Atty. Gen. Catherine Cortez Masto
Gov. Jim Gibbons
Lt. Gov. Brian KrolickiCARSON CITY, Nev. (Legal Newsline)-A plan to securitize Nevada's tobacco settlement payments to help plug a $1 billion revenue shortfall could jeopardize future funds from the Master Settlement Agreement, Attorney General Catherine Cortez Masto warns.
In a letter to Republican Gov. Jim Gibbons, who is considering the plan, Masto said "at stake" is Nevada's future entitlement to tens of millions of dollars in payments from the settlement reached in 1998 between tobacco companies and 46 states.
Lt. Gov. Brian Krolicki, the former state treasurer, recently outlined the securitization plan. He said the one-time bond sale could generate $600 million.
Under the plan, the state would give up $1.25 billion in future settlement funds to get a roughly $600,000 lump sum, which proponents of the plan say will help the state avert deep budget cuts.
The bonds would be paid off over 23 years, and the state would incur no liability.
Nevada has received annual payments totaling more than $367 million since 2000.
Of the money the Silver State receives annually from the multi-state settlement, 40 percent currently goes to the state's Millennium Scholarship program, which provides scholarships to students who go to Nevada colleges and universities.
The remaining funds go to help bankroll various public health programs and services.
Krolicki, a Republican, says other funding sources can be found for the programs.

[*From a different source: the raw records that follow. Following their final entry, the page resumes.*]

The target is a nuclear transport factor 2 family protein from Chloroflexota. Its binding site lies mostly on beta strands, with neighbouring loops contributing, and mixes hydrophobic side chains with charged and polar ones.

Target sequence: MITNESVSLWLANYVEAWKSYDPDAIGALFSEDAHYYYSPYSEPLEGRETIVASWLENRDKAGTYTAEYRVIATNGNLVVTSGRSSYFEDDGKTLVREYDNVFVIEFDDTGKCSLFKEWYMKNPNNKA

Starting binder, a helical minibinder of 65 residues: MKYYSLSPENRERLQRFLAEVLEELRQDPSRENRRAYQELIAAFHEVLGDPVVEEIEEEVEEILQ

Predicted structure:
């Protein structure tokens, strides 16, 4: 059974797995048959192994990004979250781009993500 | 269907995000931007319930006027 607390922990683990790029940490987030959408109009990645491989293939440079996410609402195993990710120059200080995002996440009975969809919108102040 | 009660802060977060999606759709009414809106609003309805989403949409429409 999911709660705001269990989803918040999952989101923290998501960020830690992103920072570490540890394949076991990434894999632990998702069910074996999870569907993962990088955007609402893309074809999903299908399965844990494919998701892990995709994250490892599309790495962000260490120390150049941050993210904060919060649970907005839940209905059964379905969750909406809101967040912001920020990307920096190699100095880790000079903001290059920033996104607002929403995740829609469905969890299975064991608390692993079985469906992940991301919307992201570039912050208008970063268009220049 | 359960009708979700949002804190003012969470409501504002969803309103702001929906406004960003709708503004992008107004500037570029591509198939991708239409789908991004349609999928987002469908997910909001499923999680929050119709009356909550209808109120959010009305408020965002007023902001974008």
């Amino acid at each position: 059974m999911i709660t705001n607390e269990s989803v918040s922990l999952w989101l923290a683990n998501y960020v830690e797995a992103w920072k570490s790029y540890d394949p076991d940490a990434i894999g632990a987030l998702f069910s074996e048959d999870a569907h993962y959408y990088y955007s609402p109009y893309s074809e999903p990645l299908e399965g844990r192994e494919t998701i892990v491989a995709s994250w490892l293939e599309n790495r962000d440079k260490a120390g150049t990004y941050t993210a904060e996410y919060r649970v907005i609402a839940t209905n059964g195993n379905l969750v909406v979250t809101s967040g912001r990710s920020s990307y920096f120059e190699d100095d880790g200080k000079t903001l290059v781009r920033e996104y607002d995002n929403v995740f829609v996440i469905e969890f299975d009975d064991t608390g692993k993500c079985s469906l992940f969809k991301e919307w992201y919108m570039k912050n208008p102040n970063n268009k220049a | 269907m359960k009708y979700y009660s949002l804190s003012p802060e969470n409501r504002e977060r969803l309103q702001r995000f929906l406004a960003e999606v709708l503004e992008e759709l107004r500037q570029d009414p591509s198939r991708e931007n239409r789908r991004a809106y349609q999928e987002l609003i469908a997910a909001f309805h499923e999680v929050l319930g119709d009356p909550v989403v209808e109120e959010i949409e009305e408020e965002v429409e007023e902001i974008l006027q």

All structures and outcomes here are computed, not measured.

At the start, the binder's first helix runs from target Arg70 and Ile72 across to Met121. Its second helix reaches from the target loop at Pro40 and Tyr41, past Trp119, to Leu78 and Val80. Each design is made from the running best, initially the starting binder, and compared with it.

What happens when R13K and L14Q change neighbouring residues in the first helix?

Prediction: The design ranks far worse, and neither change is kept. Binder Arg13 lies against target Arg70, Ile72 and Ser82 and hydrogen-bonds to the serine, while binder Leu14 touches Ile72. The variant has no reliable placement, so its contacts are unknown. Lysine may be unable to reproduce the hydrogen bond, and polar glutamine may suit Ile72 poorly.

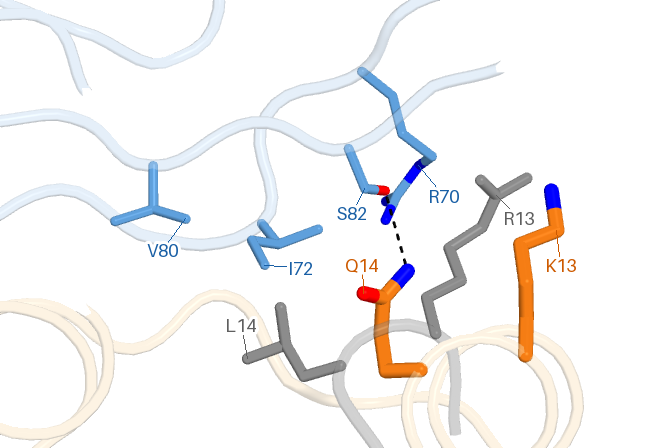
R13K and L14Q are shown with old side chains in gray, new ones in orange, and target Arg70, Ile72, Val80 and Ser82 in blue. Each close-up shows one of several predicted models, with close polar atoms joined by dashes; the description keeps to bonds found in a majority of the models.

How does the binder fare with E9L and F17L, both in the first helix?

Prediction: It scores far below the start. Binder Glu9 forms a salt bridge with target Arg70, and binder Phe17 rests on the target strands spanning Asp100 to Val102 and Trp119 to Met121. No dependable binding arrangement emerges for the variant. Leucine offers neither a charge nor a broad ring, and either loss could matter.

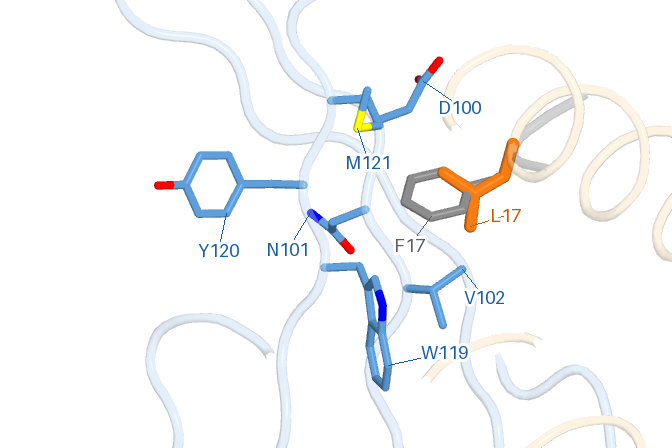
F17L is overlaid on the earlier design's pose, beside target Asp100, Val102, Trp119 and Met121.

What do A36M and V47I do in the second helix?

The Master Settlement Agreement was to reached to settle lawsuits that state attorneys generalfiled to recover government costs associated with people who became ill from smoking or tobacco-related illnesses.
The settlement agreement was reached originally by the nation's four largest tobacco companies: Philip Morris USA, R. J. Reynolds Tobacco Company, Brown & Williamson Tobacco Corp., and Lorillard Tobacco Company.
More than 40 other tobacco companies later joined the agreement.